● What needs to be done
The material below holds pictures; leave them out and reproduce exactly the lines from the one with "L101R, shown with" through the one with "F54W, shown with", inclusive.

%%

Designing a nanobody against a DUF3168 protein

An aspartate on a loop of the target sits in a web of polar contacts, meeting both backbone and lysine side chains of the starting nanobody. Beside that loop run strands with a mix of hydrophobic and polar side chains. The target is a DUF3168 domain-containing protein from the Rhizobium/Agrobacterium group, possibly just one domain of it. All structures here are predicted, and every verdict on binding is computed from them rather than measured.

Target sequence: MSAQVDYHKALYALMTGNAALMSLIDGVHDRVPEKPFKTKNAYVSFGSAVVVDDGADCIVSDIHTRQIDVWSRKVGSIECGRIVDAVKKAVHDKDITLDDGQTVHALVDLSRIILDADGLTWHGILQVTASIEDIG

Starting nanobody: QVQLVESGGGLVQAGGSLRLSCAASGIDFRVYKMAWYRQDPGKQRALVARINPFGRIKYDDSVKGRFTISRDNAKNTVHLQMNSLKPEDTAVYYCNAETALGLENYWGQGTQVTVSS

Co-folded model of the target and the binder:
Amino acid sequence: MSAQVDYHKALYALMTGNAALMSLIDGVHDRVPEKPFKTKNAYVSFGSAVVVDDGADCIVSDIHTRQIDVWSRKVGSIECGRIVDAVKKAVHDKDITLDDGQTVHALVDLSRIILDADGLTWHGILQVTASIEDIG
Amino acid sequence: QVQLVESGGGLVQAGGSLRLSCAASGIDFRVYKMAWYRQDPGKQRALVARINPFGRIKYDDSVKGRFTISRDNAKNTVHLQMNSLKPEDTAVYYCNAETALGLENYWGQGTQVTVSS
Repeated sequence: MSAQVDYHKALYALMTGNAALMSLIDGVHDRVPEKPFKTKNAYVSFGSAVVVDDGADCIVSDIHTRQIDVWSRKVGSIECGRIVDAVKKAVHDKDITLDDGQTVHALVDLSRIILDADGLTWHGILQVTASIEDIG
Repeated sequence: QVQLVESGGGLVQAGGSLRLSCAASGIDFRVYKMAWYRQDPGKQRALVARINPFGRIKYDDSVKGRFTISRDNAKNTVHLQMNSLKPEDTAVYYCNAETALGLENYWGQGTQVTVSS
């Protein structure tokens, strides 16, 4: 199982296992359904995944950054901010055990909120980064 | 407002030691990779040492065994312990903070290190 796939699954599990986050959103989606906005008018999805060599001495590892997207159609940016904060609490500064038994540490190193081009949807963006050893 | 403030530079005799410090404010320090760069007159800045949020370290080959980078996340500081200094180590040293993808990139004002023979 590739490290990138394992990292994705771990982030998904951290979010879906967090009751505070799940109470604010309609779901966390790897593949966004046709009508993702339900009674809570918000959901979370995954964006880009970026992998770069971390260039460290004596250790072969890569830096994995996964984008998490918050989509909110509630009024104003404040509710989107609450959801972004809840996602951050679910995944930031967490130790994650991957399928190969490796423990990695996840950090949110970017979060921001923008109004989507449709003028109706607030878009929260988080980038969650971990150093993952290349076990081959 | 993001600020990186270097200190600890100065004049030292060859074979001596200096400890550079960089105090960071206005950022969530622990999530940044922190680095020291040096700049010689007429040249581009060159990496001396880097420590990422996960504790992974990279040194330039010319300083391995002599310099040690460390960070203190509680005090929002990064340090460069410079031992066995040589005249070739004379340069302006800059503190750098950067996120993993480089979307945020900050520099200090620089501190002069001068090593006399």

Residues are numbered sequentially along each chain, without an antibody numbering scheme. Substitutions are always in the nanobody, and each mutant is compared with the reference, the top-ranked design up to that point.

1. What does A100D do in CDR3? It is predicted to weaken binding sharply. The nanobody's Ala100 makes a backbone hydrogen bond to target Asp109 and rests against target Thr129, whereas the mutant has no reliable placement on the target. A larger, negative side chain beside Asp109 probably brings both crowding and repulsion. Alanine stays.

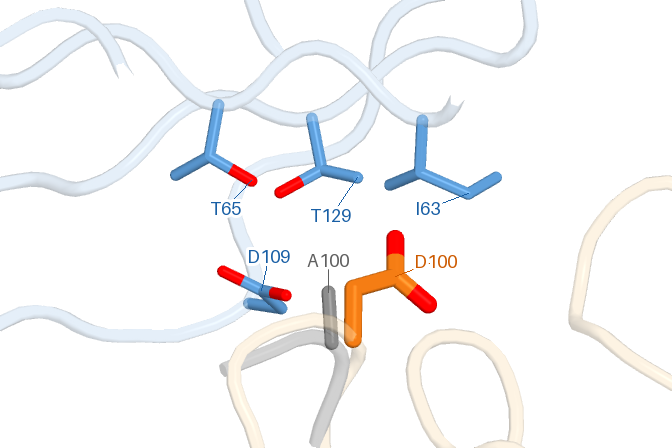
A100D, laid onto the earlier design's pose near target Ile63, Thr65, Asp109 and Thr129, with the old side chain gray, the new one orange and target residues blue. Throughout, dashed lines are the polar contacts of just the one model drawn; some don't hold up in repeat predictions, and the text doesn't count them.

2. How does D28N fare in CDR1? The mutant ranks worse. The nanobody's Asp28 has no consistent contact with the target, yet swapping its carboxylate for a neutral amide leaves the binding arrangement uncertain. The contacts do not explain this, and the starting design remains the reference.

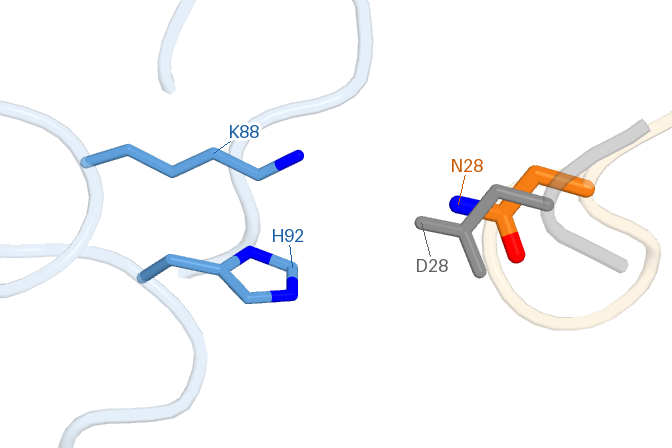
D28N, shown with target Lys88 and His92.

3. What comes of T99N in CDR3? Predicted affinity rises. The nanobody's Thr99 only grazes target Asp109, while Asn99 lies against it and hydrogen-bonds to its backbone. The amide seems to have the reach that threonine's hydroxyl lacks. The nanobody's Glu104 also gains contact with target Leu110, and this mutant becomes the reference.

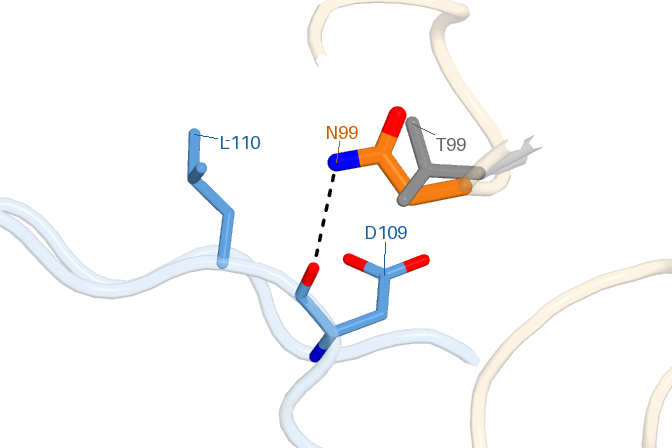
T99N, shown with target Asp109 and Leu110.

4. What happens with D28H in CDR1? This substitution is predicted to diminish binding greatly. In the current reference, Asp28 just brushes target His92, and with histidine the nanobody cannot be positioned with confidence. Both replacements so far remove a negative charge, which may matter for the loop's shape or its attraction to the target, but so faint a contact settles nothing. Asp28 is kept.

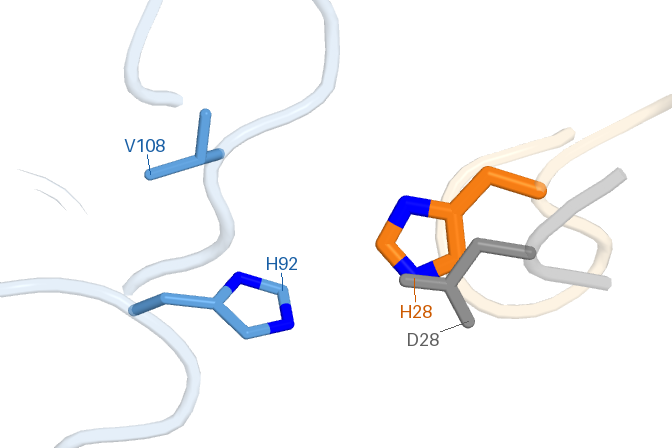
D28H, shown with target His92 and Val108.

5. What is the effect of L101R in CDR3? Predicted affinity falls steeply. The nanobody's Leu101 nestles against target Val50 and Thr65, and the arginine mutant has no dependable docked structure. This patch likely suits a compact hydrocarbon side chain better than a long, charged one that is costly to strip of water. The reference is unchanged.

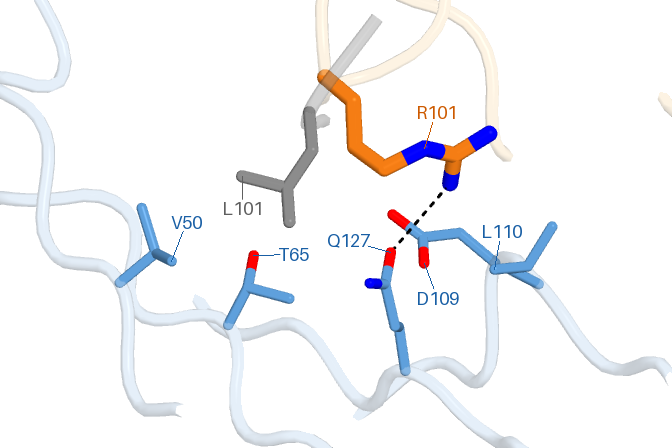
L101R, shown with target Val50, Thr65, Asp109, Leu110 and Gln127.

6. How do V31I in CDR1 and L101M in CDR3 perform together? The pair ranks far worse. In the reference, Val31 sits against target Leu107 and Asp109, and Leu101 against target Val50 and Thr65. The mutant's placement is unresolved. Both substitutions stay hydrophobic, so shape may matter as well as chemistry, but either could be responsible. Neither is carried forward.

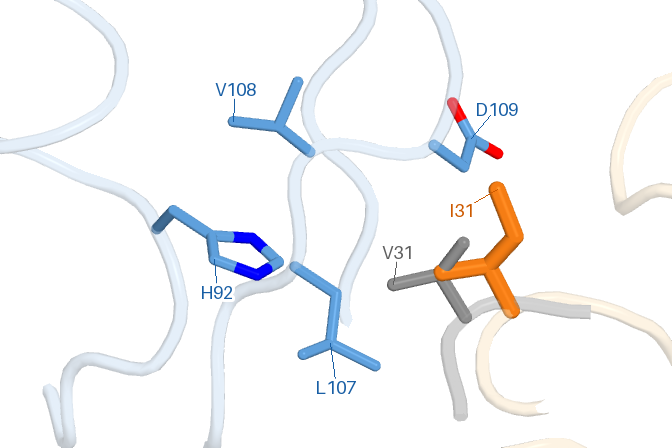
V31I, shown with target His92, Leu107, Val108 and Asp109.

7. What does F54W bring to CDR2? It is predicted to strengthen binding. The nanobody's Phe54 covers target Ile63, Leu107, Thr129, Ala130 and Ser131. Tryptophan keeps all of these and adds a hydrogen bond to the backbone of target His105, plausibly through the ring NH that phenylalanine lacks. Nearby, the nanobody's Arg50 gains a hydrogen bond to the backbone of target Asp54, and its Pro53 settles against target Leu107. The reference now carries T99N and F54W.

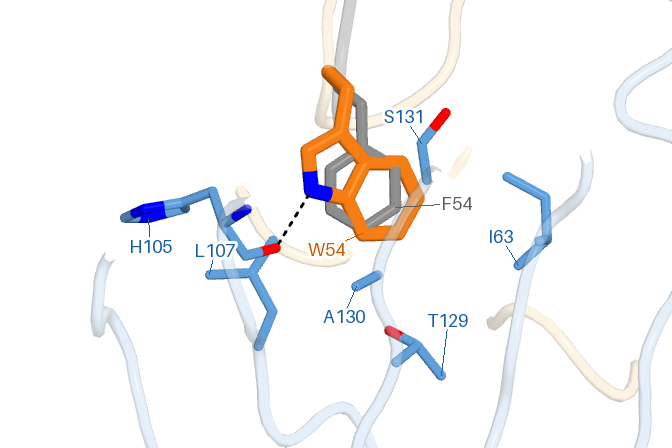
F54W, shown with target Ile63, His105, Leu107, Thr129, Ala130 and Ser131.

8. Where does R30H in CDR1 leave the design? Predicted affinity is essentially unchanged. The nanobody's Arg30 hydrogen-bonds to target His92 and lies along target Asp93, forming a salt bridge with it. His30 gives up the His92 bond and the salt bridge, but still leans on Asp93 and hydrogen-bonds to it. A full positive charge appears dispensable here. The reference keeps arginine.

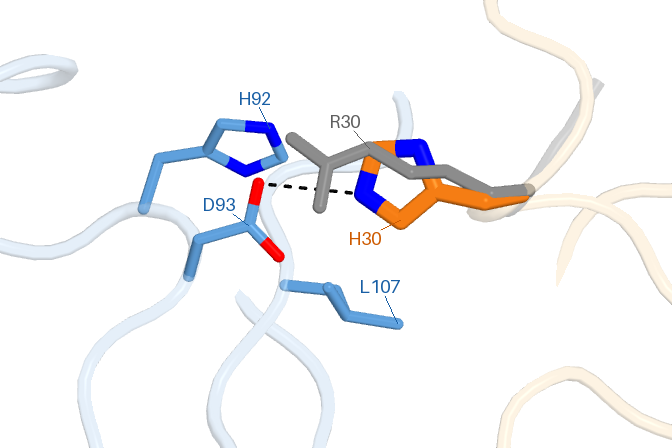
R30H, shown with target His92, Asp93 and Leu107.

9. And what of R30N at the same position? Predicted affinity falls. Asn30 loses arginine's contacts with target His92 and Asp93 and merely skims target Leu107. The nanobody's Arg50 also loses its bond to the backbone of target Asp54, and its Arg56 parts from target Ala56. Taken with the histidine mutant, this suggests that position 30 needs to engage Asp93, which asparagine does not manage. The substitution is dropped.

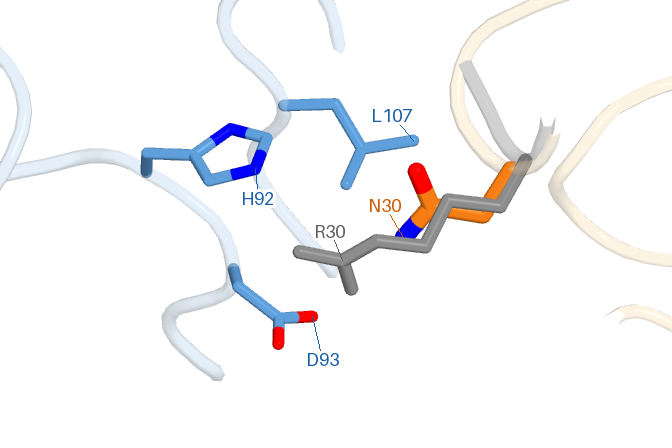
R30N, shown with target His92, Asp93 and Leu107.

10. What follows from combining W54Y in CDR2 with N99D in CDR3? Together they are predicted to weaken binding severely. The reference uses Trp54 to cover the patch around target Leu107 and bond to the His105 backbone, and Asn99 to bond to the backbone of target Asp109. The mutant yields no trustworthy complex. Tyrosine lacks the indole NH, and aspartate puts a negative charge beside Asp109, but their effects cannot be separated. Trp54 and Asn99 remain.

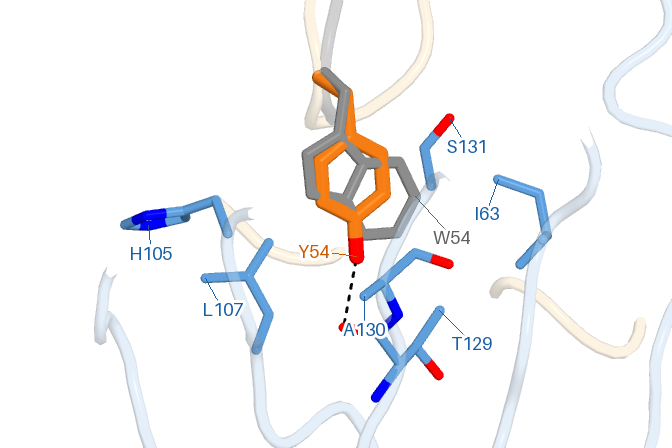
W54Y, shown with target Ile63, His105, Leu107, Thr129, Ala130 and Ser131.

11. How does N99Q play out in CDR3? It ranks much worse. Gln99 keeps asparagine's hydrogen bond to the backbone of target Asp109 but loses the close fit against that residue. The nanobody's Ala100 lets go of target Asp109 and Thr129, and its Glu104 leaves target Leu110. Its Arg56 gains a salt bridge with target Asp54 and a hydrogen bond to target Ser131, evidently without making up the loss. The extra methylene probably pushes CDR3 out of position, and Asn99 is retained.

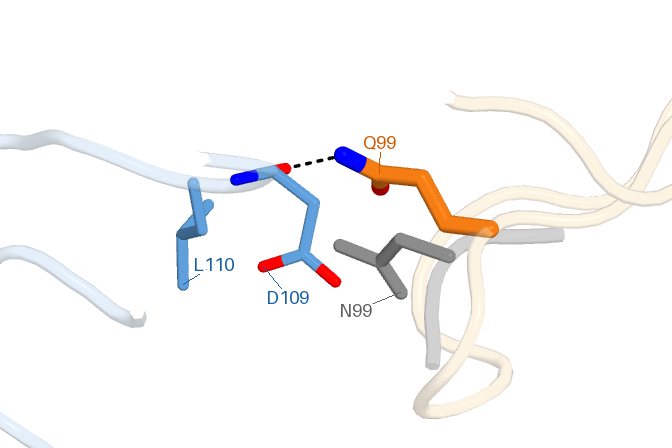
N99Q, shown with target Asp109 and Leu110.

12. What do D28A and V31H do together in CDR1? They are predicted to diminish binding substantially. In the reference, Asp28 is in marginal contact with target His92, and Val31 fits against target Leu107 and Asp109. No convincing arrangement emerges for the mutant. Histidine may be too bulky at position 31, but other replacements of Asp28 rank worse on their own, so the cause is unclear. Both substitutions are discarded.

%%

● Task output
L101R, shown with target Val50, Thr65, Asp109, Leu110 and Gln127.

6. How do V31I in CDR1 and L101M in CDR3 perform together? The pair ranks far worse. In the reference, Val31 sits against target Leu107 and Asp109, and Leu101 against target Val50 and Thr65. The mutant's placement is unresolved. Both substitutions stay hydrophobic, so shape may matter as well as chemistry, but either could be responsible. Neither is carried forward.

V31I, shown with target His92, Leu107, Val108 and Asp109.

7. What does F54W bring to CDR2? It is predicted to strengthen binding. The nanobody's Phe54 covers target Ile63, Leu107, Thr129, Ala130 and Ser131. Tryptophan keeps all of these and adds a hydrogen bond to the backbone of target His105, plausibly through the ring NH that phenylalanine lacks. Nearby, the nanobody's Arg50 gains a hydrogen bond to the backbone of target Asp54, and its Pro53 settles against target Leu107. The reference now carries T99N and F54W.

F54W, shown with target Ile63, His105, Leu107, Thr129, Ala130 and Ser131.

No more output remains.